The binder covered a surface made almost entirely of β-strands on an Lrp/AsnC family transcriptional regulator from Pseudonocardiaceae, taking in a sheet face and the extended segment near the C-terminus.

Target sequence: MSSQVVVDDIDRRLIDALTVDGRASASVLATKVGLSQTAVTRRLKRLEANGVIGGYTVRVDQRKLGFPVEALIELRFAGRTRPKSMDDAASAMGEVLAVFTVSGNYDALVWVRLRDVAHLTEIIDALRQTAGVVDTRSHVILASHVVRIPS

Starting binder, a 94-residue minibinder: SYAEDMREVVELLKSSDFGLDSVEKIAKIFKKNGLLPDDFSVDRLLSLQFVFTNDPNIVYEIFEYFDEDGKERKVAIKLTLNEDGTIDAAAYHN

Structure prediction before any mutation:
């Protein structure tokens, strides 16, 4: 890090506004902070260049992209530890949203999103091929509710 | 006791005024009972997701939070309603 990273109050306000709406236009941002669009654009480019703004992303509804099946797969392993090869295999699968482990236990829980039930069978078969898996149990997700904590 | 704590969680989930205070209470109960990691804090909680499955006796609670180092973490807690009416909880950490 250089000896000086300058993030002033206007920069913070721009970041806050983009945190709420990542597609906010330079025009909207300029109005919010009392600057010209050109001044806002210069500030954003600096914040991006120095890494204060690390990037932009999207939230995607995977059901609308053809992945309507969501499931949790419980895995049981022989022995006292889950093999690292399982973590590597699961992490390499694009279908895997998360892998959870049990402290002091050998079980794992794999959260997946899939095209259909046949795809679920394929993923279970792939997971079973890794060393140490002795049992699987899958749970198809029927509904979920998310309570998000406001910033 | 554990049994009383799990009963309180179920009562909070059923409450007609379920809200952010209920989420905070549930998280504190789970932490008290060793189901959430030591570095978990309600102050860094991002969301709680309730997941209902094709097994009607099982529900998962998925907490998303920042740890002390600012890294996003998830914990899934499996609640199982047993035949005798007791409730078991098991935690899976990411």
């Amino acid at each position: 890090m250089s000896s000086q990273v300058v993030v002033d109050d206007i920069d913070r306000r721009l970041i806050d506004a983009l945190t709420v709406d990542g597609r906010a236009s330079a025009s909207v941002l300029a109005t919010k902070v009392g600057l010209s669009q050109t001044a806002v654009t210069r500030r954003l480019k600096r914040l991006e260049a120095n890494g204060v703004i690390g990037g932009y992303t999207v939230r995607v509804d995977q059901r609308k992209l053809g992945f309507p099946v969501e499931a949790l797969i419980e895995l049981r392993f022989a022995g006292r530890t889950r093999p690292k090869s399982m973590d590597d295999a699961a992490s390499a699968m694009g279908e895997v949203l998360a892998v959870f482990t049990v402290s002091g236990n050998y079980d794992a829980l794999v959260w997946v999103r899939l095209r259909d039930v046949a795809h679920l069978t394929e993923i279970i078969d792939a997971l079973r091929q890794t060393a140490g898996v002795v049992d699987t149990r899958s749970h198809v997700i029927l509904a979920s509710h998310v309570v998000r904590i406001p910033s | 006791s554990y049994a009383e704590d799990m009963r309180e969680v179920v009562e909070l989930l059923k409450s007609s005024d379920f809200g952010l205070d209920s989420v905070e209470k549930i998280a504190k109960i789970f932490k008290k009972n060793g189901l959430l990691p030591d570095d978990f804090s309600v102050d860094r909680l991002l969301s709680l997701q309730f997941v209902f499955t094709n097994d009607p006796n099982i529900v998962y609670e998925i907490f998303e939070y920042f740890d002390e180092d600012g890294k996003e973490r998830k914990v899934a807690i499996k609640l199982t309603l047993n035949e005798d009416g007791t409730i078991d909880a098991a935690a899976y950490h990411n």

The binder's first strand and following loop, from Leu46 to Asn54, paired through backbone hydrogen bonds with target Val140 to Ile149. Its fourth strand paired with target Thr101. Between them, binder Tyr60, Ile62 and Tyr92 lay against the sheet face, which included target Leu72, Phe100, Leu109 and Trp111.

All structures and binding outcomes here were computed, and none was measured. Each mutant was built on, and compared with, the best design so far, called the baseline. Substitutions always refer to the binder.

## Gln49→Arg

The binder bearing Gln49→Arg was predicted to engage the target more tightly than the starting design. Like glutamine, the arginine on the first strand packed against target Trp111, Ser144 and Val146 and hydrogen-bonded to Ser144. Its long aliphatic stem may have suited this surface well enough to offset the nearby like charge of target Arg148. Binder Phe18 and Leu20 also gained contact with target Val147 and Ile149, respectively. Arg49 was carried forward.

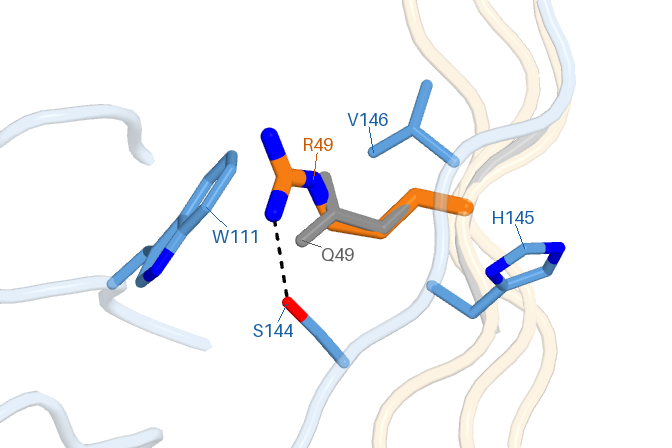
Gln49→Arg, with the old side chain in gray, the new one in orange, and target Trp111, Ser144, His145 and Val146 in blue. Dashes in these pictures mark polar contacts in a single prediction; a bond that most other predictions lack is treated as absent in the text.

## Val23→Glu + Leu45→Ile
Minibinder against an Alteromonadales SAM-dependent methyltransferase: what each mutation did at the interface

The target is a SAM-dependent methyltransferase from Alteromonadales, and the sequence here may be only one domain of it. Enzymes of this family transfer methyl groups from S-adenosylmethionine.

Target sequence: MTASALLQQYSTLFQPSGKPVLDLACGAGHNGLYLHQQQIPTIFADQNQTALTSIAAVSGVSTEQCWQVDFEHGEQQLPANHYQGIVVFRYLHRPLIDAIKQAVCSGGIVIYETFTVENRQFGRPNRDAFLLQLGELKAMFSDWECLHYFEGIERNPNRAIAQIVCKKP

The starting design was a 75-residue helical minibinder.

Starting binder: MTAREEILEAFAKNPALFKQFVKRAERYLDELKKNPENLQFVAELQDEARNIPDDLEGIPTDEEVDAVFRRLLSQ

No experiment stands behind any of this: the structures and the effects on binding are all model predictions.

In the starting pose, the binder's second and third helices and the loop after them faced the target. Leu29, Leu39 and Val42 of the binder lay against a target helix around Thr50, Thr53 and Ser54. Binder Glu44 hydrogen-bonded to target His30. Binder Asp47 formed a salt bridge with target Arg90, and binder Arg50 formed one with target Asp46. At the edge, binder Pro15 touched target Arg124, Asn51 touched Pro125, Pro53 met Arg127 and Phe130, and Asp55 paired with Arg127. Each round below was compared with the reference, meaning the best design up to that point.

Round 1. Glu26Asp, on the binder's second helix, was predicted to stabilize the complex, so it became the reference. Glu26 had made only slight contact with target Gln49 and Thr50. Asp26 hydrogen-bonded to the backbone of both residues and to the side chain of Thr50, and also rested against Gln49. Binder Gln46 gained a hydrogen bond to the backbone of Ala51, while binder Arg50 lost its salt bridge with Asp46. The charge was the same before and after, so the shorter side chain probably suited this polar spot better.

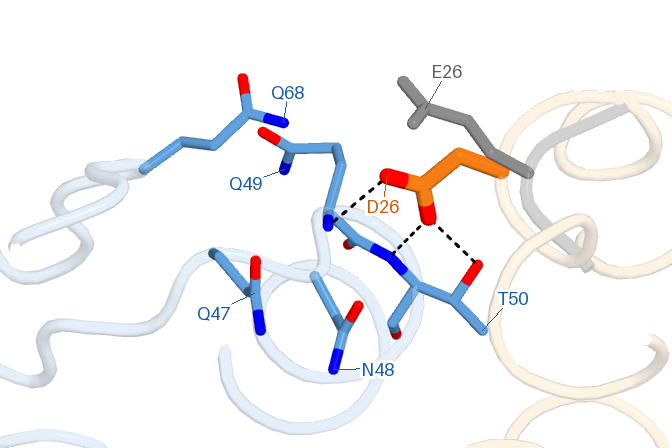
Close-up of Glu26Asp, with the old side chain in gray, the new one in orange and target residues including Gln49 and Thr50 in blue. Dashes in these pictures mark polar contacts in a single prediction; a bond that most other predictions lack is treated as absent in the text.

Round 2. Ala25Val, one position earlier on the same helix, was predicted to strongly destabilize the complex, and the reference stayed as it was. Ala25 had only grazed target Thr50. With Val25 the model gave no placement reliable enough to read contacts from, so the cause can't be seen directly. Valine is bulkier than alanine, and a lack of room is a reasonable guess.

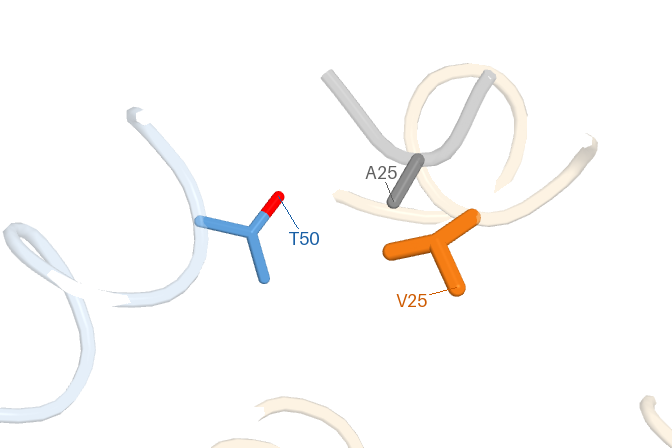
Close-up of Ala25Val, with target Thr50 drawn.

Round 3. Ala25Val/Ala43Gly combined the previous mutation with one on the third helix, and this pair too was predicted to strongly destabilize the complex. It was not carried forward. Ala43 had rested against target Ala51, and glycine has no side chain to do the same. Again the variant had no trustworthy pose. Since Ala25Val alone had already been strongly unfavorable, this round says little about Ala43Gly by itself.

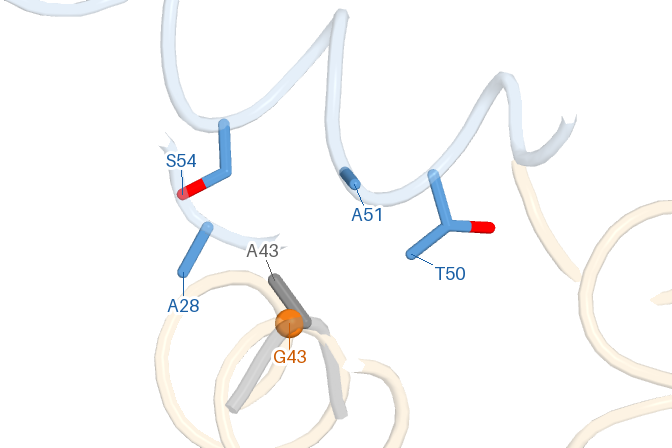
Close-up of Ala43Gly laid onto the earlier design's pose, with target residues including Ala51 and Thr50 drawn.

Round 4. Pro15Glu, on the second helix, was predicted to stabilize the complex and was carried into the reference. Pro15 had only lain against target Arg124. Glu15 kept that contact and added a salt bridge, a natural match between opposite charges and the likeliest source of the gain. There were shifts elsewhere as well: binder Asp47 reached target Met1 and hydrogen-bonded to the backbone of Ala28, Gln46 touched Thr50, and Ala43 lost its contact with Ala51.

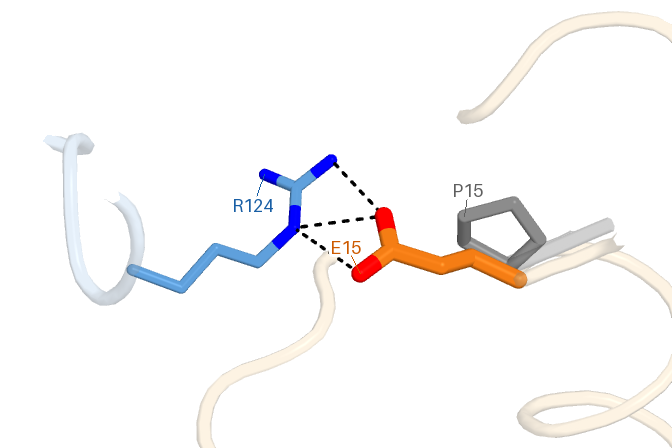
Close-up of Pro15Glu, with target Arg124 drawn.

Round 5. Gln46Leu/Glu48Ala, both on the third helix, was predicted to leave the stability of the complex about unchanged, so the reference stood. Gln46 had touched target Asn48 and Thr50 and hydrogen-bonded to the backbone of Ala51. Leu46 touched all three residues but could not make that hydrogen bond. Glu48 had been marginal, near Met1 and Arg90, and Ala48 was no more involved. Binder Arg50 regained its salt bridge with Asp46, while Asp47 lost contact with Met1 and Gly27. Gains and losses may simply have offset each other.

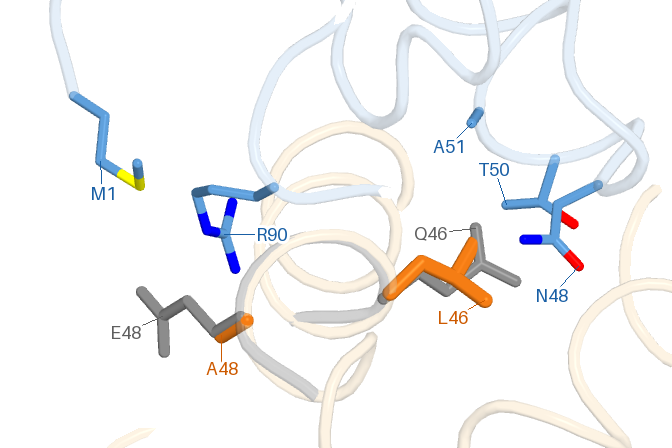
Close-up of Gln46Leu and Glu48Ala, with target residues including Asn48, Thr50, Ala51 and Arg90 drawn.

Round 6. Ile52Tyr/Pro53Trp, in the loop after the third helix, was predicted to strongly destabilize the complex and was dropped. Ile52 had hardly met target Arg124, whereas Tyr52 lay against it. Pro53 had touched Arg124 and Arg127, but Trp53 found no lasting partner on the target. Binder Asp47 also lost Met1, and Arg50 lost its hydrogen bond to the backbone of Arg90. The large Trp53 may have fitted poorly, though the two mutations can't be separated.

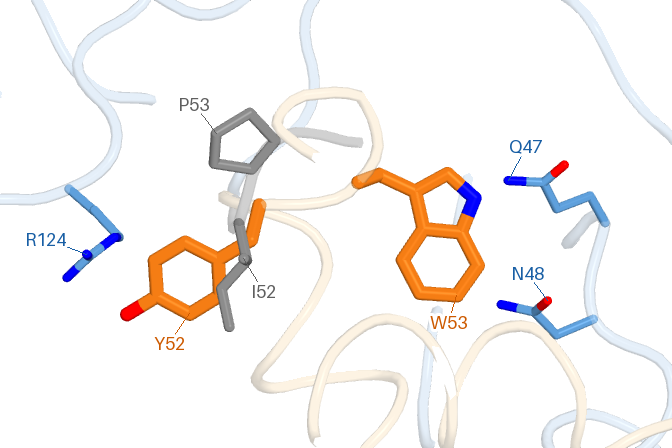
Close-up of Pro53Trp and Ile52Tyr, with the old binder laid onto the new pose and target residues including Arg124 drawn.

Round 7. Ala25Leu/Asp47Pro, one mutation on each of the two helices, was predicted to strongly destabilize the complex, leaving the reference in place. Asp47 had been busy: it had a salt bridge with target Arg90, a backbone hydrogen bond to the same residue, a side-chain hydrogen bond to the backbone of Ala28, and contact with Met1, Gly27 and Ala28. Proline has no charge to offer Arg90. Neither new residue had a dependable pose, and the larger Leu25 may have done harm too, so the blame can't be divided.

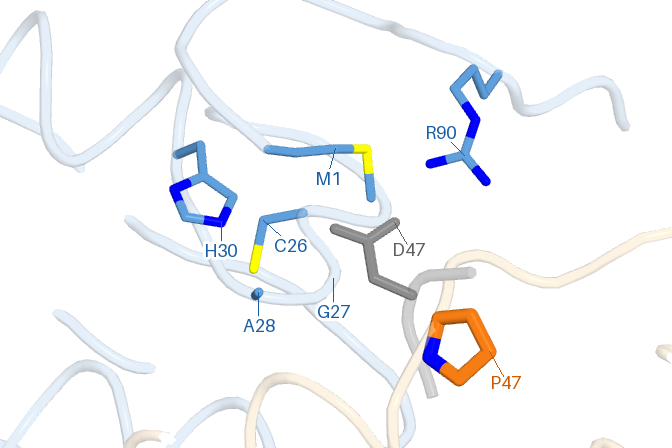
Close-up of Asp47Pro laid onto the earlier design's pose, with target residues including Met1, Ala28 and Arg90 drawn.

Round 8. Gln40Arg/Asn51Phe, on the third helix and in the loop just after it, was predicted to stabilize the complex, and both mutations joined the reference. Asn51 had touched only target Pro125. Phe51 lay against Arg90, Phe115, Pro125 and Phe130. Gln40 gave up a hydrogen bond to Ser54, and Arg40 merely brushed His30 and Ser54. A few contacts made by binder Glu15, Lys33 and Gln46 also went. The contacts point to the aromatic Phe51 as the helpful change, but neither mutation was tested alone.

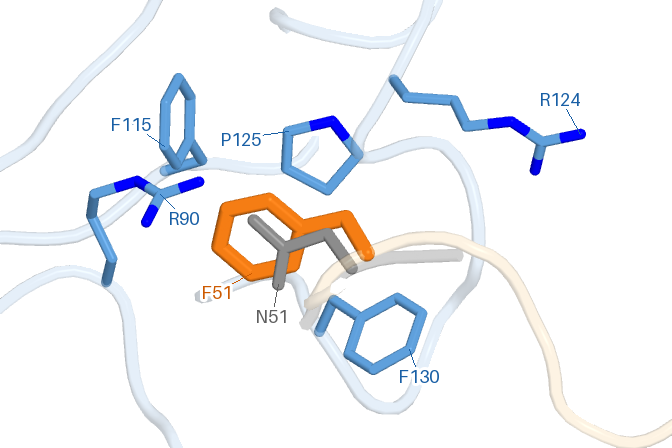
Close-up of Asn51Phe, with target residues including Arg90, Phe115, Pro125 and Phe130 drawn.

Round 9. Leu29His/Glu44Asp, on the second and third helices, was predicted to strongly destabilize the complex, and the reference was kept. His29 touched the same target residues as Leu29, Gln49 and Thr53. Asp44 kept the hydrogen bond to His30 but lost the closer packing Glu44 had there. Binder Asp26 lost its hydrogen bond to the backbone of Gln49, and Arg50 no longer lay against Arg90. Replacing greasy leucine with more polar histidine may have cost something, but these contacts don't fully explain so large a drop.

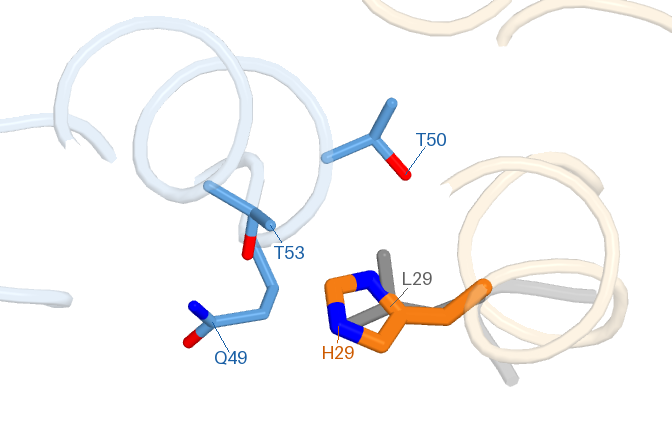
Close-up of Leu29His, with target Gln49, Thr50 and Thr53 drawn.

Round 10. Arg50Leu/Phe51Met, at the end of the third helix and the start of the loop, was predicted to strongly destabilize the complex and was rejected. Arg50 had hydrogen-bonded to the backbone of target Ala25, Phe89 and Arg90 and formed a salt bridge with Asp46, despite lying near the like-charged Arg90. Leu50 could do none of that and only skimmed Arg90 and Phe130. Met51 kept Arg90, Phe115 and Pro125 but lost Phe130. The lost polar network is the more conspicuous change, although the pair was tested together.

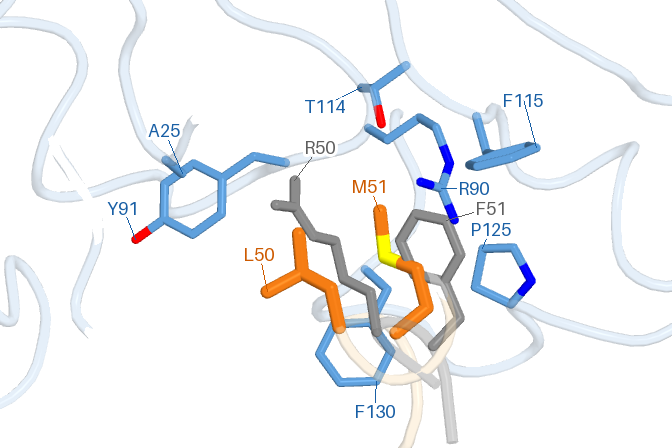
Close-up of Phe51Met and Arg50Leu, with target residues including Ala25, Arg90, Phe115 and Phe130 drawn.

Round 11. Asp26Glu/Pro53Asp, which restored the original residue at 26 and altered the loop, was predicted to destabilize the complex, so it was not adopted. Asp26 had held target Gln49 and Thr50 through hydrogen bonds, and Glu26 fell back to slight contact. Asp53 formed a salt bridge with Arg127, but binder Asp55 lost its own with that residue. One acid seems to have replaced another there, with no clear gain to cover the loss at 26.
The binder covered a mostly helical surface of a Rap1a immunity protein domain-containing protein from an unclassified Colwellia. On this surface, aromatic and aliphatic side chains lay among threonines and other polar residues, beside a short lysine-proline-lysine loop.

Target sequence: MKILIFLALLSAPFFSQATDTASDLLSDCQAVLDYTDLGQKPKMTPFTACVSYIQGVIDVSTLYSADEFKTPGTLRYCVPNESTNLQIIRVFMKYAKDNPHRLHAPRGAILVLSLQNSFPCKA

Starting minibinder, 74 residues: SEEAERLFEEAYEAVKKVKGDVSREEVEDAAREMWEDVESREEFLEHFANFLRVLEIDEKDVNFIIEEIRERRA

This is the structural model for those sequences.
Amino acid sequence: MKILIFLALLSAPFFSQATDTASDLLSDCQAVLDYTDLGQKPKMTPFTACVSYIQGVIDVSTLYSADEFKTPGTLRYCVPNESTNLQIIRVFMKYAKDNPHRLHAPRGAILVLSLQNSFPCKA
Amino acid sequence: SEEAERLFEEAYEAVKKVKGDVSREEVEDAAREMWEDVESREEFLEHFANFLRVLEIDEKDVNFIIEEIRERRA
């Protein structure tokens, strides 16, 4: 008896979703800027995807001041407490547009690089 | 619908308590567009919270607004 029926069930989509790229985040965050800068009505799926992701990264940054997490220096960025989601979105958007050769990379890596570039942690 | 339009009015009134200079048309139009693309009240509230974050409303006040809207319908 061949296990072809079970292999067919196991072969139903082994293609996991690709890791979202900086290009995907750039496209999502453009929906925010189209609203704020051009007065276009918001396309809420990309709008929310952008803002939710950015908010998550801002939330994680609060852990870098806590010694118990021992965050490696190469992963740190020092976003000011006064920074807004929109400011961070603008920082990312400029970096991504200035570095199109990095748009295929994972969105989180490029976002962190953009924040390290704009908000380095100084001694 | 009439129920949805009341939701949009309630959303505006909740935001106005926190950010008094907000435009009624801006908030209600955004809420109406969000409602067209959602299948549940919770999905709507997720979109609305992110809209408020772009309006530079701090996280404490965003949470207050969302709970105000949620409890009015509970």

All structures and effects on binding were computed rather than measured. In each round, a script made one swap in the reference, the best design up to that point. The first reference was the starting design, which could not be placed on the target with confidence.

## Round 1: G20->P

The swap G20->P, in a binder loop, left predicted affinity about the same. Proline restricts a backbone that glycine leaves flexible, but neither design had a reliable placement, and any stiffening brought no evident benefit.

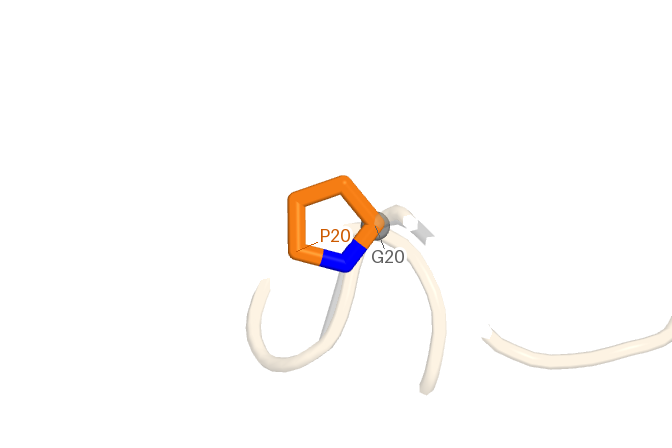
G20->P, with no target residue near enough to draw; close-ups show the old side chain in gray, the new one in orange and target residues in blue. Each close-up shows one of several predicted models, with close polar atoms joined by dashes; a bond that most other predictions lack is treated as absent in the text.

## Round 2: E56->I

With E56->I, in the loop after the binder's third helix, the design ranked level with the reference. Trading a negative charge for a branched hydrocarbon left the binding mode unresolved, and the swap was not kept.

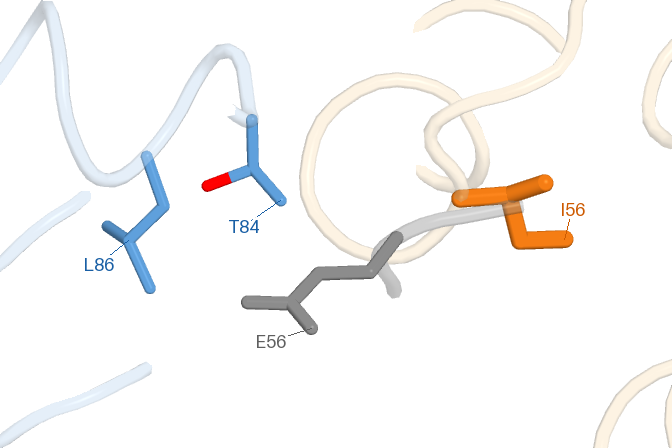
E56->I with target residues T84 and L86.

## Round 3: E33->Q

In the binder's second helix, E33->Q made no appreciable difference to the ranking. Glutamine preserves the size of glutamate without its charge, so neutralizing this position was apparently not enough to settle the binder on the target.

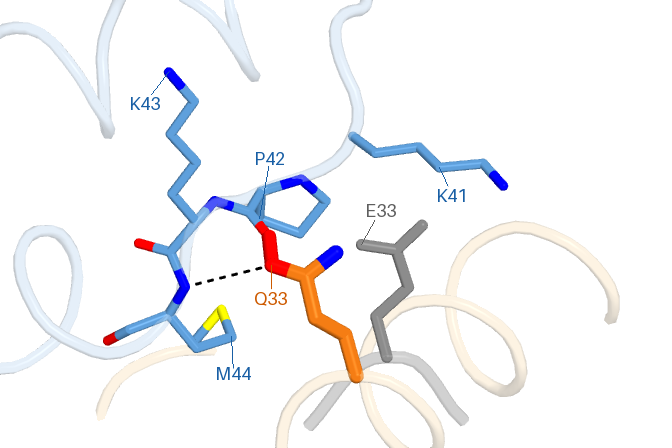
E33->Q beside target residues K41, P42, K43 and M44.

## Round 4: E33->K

PROBLEM STATEMENT | Quote exactly the first line of the entries and every line after it, stopping with the line that contains "Structure prediction before".

TASK SOLUTION |
The binder covered a surface made almost entirely of β-strands on an Lrp/AsnC family transcriptional regulator from Pseudonocardiaceae, taking in a sheet face and the extended segment near the C-terminus.

Target sequence: MSSQVVVDDIDRRLIDALTVDGRASASVLATKVGLSQTAVTRRLKRLEANGVIGGYTVRVDQRKLGFPVEALIELRFAGRTRPKSMDDAASAMGEVLAVFTVSGNYDALVWVRLRDVAHLTEIIDALRQTAGVVDTRSHVILASHVVRIPS

Starting binder, a 94-residue minibinder: SYAEDMREVVELLKSSDFGLDSVEKIAKIFKKNGLLPDDFSVDRLLSLQFVFTNDPNIVYEIFEYFDEDGKERKVAIKLTLNEDGTIDAAAYHN

Structure prediction before any mutation:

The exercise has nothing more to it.